Judge Goddard in this District adopted the same view in Nola Electric v. Reilly, 11 F.R.D. 103, though that case involved correspondence and material filed with the Bureau rather than the returns themselves.
There are numerous other cases to the same effect. See Connecticut Importing Co. v. Continental Distilling Corporation, D.C.Conn., 1 F.R.D. 190; Mullen v. Mullen, D.C.Alaska, 14 F.R.D. 142; Reeves v. Pennsylvania R. Co., D.C.Del., 80 F.Supp. 107; The Sultana, D.C.W.D.N.Y., 77 F.Supp. 287; Volk v. Paramount Pictures, Inc., D.C.Minn., 19 F.R.D. 103; Paramount Film Distributing Corp. v. Ram, D.C.E.D.S.C., 91 F.Supp. 778. See, also, In re Hines, 2 Cir., 69 F.2d 52.
If plaintiff does not have copies of his returns in his physical possession, he may be directed to obtain copies from the Government or to authorize defendant to do so. Tollefsen v. Phillips, supra; Reeves v. Pennsylvania R. Co., supra.
I am not persuaded by the cases which support plaintiff’s position. They seem to proceed upon the assumption that a privilege exists under the statute which cannot be waived by the taxpayer rather than upon a reasoned analysis of the statutory provisions and the effect to be given to a tender by a party in litigation of the issue of the amount of his income. Eg. Austin v. Aluminum Company of America, D.C.E.D.Tenn., 15 F.R.D. 490; O’Connell v. Olsen & Ugelstadt, D.C.N.D.Ohio, 10 F.R.D. 142. In the only Court of Appeals case denying the right to copies of tax returns, United Motion Theatre Co. v.
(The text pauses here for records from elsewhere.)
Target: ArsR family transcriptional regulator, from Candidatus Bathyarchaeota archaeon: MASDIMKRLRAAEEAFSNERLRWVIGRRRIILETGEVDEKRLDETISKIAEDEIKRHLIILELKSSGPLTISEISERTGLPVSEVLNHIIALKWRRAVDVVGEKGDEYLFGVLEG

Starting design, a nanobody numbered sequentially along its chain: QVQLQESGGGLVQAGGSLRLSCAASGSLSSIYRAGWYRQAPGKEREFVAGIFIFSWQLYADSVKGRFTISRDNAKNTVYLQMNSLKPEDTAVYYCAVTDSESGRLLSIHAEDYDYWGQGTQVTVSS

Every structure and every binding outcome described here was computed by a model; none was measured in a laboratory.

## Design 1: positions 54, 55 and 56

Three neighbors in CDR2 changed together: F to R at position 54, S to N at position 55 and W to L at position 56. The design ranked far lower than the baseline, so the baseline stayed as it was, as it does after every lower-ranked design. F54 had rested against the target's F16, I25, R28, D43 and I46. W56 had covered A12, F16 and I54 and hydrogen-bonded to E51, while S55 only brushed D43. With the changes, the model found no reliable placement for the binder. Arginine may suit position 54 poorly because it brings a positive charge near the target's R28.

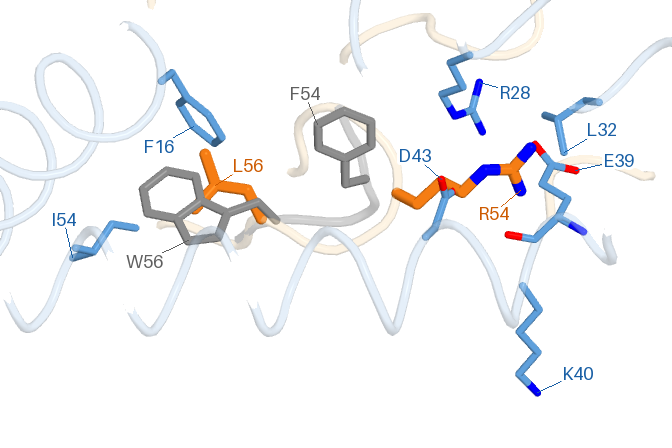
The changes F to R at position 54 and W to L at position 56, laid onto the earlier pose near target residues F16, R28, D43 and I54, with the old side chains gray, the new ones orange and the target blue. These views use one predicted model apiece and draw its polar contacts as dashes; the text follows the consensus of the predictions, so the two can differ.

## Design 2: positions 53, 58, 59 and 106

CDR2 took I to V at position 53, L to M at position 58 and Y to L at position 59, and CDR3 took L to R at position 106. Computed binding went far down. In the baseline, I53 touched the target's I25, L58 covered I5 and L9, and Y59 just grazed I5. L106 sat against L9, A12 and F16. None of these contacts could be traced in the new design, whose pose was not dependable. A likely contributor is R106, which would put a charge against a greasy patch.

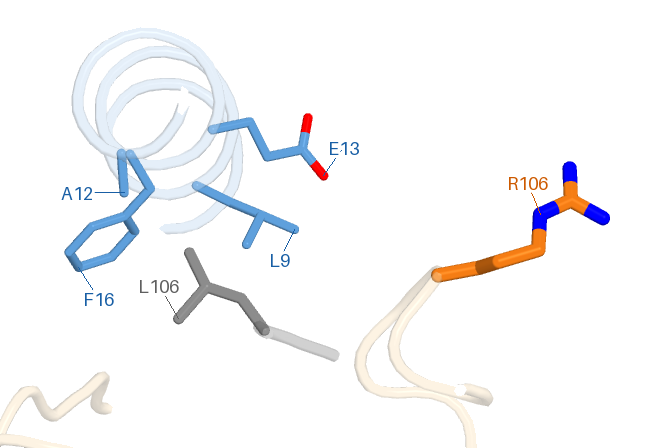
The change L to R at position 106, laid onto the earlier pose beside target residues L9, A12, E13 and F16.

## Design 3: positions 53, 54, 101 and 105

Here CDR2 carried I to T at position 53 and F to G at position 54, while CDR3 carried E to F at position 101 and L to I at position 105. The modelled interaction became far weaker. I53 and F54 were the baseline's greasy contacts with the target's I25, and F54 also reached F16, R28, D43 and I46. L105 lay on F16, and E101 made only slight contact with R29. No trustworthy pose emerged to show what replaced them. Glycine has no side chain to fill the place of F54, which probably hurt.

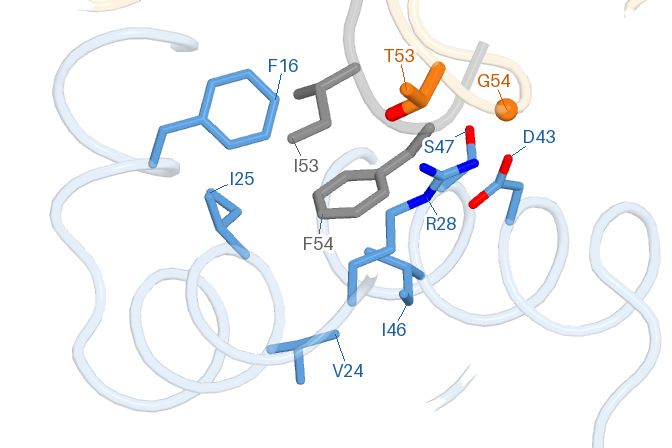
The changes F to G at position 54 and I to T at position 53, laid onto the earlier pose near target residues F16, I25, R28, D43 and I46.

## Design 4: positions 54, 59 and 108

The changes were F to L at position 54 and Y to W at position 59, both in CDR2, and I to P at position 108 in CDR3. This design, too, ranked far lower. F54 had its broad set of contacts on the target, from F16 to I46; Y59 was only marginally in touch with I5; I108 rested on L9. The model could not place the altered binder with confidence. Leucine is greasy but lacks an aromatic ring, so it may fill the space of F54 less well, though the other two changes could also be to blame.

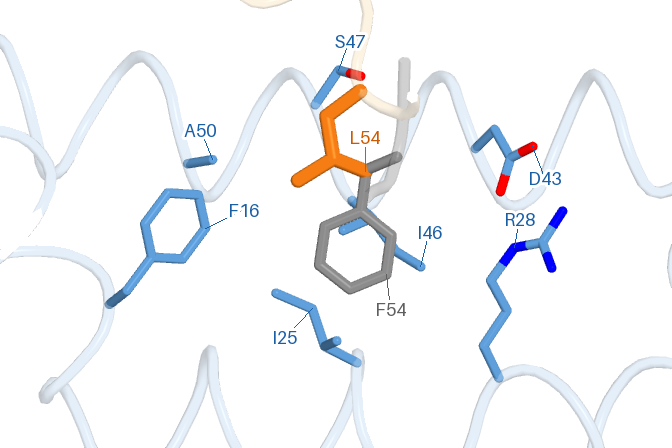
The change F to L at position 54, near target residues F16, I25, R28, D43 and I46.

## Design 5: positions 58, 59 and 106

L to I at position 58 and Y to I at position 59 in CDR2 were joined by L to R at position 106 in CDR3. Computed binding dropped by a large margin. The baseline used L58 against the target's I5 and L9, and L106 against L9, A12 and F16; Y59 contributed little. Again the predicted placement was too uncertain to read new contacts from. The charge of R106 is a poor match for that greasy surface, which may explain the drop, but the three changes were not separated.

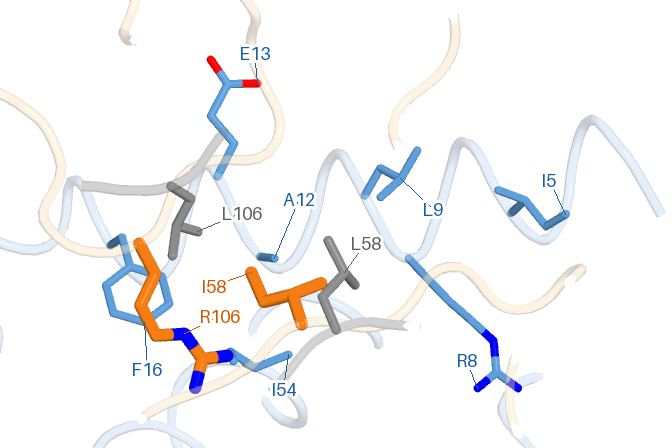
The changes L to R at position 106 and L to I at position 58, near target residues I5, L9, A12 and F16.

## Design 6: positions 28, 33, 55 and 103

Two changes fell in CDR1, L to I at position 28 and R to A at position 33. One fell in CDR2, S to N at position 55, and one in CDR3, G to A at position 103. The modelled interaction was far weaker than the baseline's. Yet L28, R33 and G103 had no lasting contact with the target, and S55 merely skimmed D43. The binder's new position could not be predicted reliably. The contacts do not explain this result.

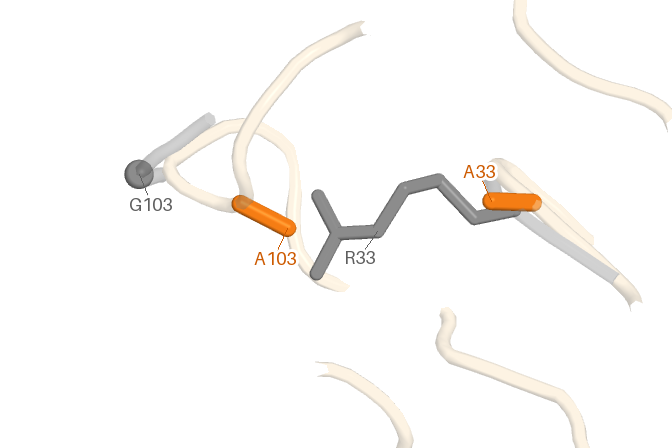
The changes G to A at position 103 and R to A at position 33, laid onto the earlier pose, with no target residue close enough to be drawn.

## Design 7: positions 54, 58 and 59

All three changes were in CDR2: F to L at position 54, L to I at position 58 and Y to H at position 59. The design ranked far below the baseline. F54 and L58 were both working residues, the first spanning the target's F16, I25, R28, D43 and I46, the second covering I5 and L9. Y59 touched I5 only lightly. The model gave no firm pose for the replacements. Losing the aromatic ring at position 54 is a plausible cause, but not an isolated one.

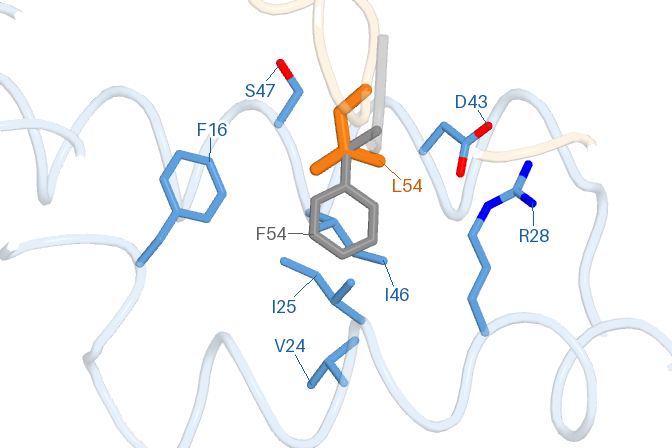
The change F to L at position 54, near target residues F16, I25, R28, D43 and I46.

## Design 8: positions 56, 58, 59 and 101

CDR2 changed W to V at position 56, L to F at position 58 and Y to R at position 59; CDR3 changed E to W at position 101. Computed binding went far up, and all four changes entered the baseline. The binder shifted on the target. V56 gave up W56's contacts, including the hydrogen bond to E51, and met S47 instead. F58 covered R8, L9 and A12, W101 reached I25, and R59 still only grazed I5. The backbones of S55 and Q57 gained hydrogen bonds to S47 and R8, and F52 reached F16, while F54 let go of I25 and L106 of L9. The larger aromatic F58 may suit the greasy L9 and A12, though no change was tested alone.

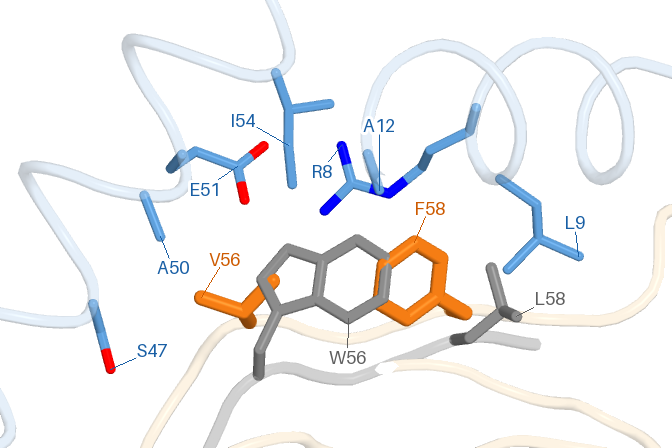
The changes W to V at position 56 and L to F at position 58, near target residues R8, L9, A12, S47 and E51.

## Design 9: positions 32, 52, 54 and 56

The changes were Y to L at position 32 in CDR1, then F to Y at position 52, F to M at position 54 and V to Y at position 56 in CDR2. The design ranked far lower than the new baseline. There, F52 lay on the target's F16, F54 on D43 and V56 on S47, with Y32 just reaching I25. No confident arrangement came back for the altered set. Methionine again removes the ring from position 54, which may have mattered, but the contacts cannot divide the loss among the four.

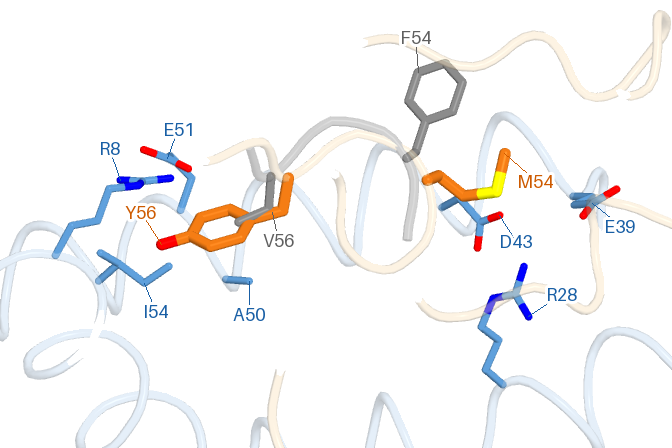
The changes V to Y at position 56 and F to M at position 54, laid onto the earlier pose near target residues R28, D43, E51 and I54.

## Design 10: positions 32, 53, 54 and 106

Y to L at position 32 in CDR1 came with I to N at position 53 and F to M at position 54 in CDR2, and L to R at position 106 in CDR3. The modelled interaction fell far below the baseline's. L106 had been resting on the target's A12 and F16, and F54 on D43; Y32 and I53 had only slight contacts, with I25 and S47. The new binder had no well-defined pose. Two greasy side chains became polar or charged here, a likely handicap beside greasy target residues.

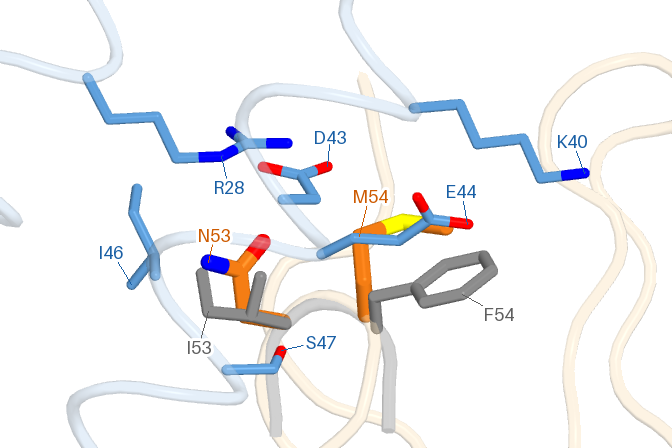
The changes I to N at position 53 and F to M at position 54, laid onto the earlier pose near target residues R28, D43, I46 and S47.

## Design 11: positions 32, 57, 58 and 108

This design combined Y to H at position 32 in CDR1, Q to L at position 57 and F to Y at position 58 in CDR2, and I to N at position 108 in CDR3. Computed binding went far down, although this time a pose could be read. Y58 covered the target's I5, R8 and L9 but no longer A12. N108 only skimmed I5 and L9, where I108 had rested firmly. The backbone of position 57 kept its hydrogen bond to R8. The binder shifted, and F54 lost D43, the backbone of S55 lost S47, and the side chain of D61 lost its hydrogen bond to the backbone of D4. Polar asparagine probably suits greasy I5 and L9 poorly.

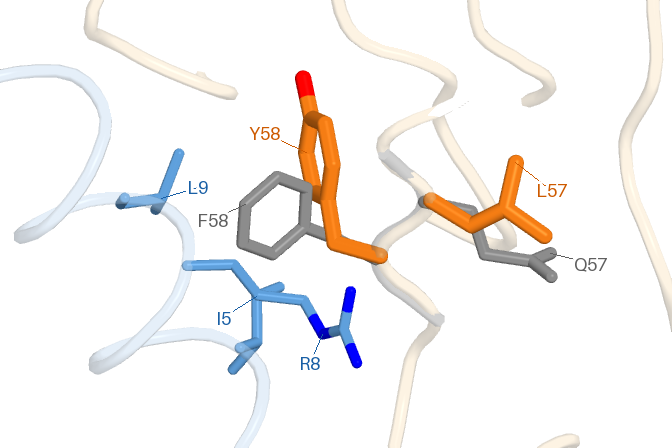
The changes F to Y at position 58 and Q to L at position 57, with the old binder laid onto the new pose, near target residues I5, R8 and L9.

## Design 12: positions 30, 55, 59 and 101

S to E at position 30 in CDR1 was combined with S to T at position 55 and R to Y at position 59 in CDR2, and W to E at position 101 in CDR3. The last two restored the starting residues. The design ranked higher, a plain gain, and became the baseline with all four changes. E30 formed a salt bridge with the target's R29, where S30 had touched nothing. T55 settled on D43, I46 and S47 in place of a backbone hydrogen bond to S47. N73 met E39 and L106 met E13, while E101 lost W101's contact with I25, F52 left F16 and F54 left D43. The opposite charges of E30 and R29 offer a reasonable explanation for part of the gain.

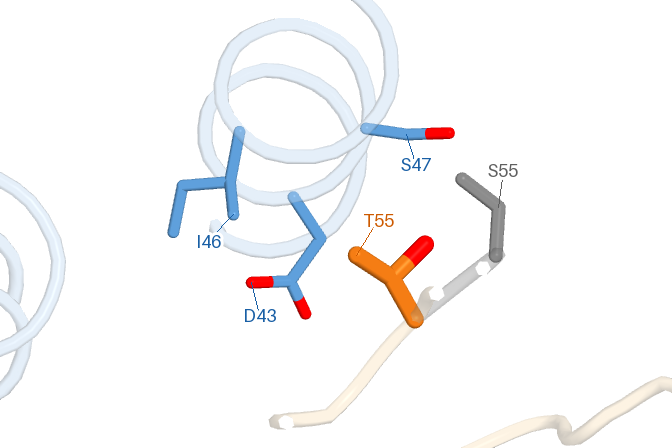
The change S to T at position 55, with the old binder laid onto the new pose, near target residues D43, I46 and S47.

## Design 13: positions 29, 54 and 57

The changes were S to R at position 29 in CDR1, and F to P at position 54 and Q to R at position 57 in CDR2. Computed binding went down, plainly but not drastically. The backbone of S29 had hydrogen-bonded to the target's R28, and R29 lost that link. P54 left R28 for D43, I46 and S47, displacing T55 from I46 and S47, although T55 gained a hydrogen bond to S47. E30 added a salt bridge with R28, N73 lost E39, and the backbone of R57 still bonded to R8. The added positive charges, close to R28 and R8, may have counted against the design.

Ealand, 6 Cir., 199 F.2d 371, there is no discussion as to the reason why the court reached this result, and, for all that appears, the decision may be predicated on grounds other than the privilege claimed by plaintiff here.
The motion is granted. Settle order on notice.
. See Baim & Blank, Inc., v. Bruno-New York, Inc., D.C.S.D.N.Y., 17 F.R.D. 346, 348, Note 1.